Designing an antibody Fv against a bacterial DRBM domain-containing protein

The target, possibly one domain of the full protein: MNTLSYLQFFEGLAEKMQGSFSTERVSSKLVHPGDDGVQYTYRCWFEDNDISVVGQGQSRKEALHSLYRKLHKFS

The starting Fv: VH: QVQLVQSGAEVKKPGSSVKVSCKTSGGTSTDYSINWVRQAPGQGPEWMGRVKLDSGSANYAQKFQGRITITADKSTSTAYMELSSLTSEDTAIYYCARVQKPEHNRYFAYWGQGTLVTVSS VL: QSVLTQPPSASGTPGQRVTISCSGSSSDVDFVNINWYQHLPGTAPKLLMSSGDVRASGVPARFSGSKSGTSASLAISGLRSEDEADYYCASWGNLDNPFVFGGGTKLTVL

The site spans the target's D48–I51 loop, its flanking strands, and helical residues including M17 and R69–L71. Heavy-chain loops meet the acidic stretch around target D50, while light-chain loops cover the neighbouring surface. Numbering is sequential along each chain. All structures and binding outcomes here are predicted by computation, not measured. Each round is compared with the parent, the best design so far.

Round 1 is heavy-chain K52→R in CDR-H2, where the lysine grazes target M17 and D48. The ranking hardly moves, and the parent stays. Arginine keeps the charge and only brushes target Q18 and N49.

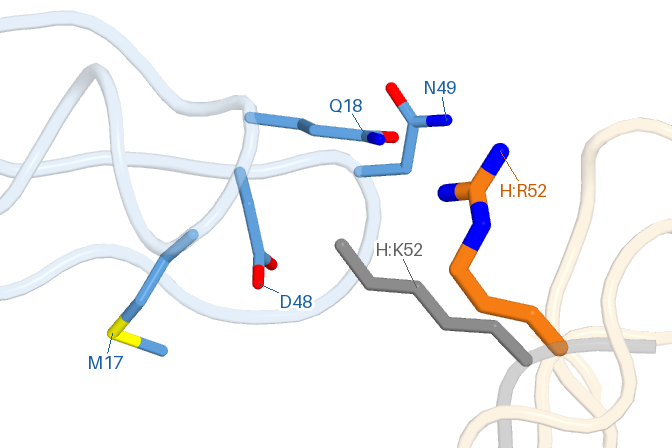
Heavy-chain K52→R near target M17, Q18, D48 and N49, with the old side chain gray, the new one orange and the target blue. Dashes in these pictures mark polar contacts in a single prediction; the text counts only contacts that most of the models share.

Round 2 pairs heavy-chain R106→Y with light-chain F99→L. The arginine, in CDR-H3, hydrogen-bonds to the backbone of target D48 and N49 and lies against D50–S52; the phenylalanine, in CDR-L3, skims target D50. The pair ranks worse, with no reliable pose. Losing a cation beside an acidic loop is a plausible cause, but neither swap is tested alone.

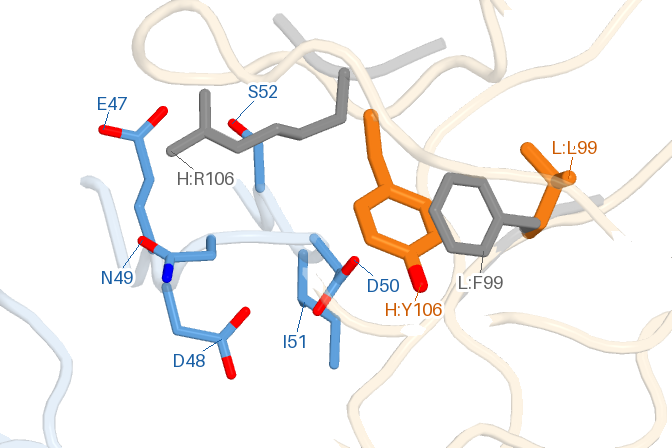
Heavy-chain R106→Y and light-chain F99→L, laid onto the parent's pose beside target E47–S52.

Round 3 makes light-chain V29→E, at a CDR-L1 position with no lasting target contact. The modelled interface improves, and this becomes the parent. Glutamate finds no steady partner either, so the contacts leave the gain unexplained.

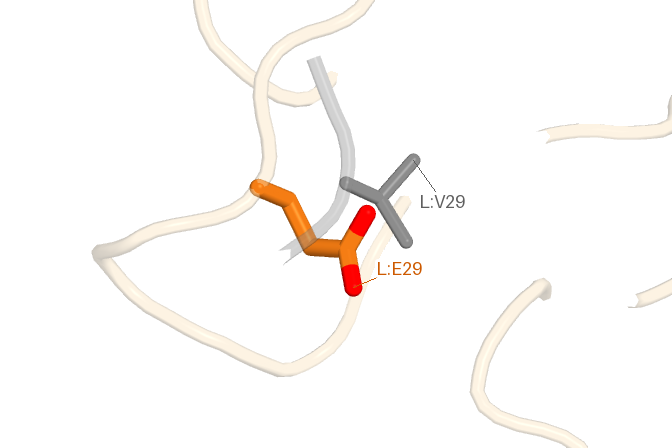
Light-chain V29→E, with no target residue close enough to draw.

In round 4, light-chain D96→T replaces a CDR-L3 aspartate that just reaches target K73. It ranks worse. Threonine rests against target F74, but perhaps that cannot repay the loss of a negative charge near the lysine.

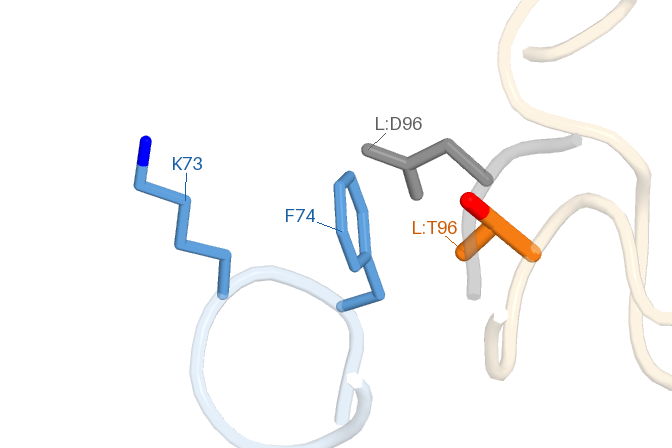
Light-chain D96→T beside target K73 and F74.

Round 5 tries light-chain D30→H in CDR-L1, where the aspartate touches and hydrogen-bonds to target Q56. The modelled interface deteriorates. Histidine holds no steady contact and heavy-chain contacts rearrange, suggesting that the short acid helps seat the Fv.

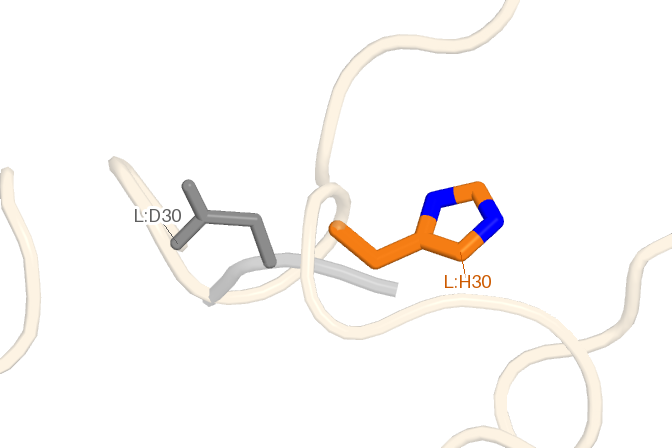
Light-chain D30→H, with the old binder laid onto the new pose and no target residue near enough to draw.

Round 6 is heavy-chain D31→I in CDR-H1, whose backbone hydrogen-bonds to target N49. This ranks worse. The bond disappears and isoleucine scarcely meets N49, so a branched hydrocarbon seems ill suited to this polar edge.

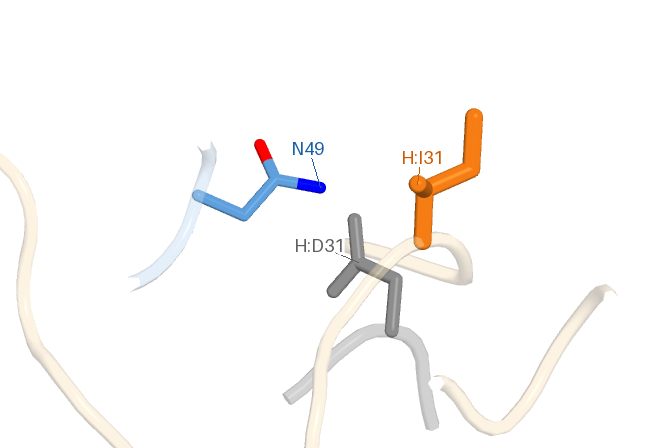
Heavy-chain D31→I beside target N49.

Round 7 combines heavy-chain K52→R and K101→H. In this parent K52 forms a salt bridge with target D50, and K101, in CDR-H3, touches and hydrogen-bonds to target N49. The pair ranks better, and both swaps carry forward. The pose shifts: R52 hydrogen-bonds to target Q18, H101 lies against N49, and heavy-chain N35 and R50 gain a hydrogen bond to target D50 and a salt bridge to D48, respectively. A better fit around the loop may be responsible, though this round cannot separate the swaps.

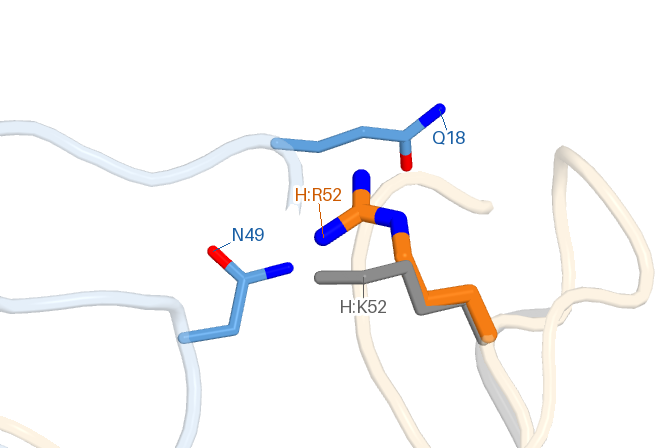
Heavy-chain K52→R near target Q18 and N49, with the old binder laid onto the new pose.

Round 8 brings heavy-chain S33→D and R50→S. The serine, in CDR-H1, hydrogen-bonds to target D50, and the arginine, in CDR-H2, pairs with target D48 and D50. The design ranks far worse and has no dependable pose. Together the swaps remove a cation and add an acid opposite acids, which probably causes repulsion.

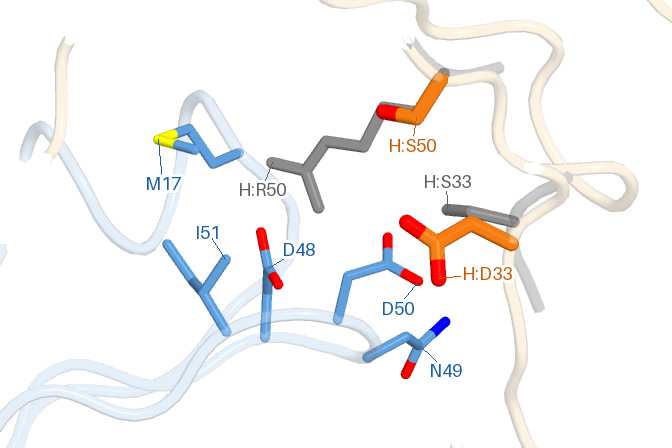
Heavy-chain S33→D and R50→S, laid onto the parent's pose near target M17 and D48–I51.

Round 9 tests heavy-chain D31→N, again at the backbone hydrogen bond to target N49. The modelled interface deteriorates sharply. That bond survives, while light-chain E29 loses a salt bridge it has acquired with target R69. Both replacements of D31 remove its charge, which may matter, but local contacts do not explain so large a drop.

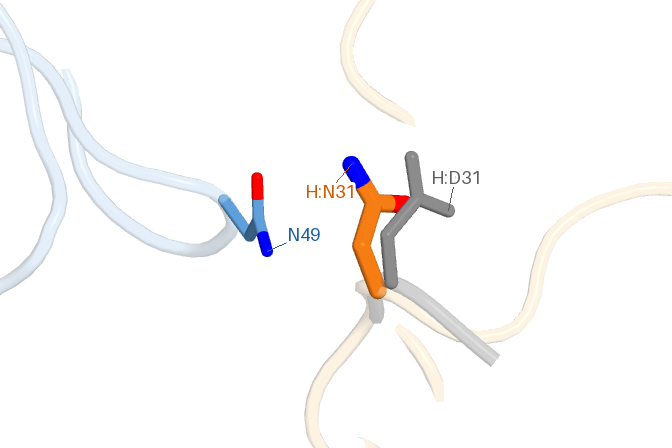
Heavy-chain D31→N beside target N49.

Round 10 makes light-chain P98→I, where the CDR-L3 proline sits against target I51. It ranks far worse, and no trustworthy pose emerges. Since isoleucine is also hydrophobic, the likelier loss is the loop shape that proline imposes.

WHAT THIS TASK INVOLVES - Note each line of the material holding "polar" and copy it out.

RESULT OF THE EXERCISE -
Heavy-chain K52→R near target M17, Q18, D48 and N49, with the old side chain gray, the new one orange and the target blue. Dashes in these pictures mark polar contacts in a single prediction; the text counts only contacts that most of the models share.
Round 6 is heavy-chain D31→I in CDR-H1, whose backbone hydrogen-bonds to target N49. This ranks worse. The bond disappears and isoleucine scarcely meets N49, so a branched hydrocarbon seems ill suited to this polar edge.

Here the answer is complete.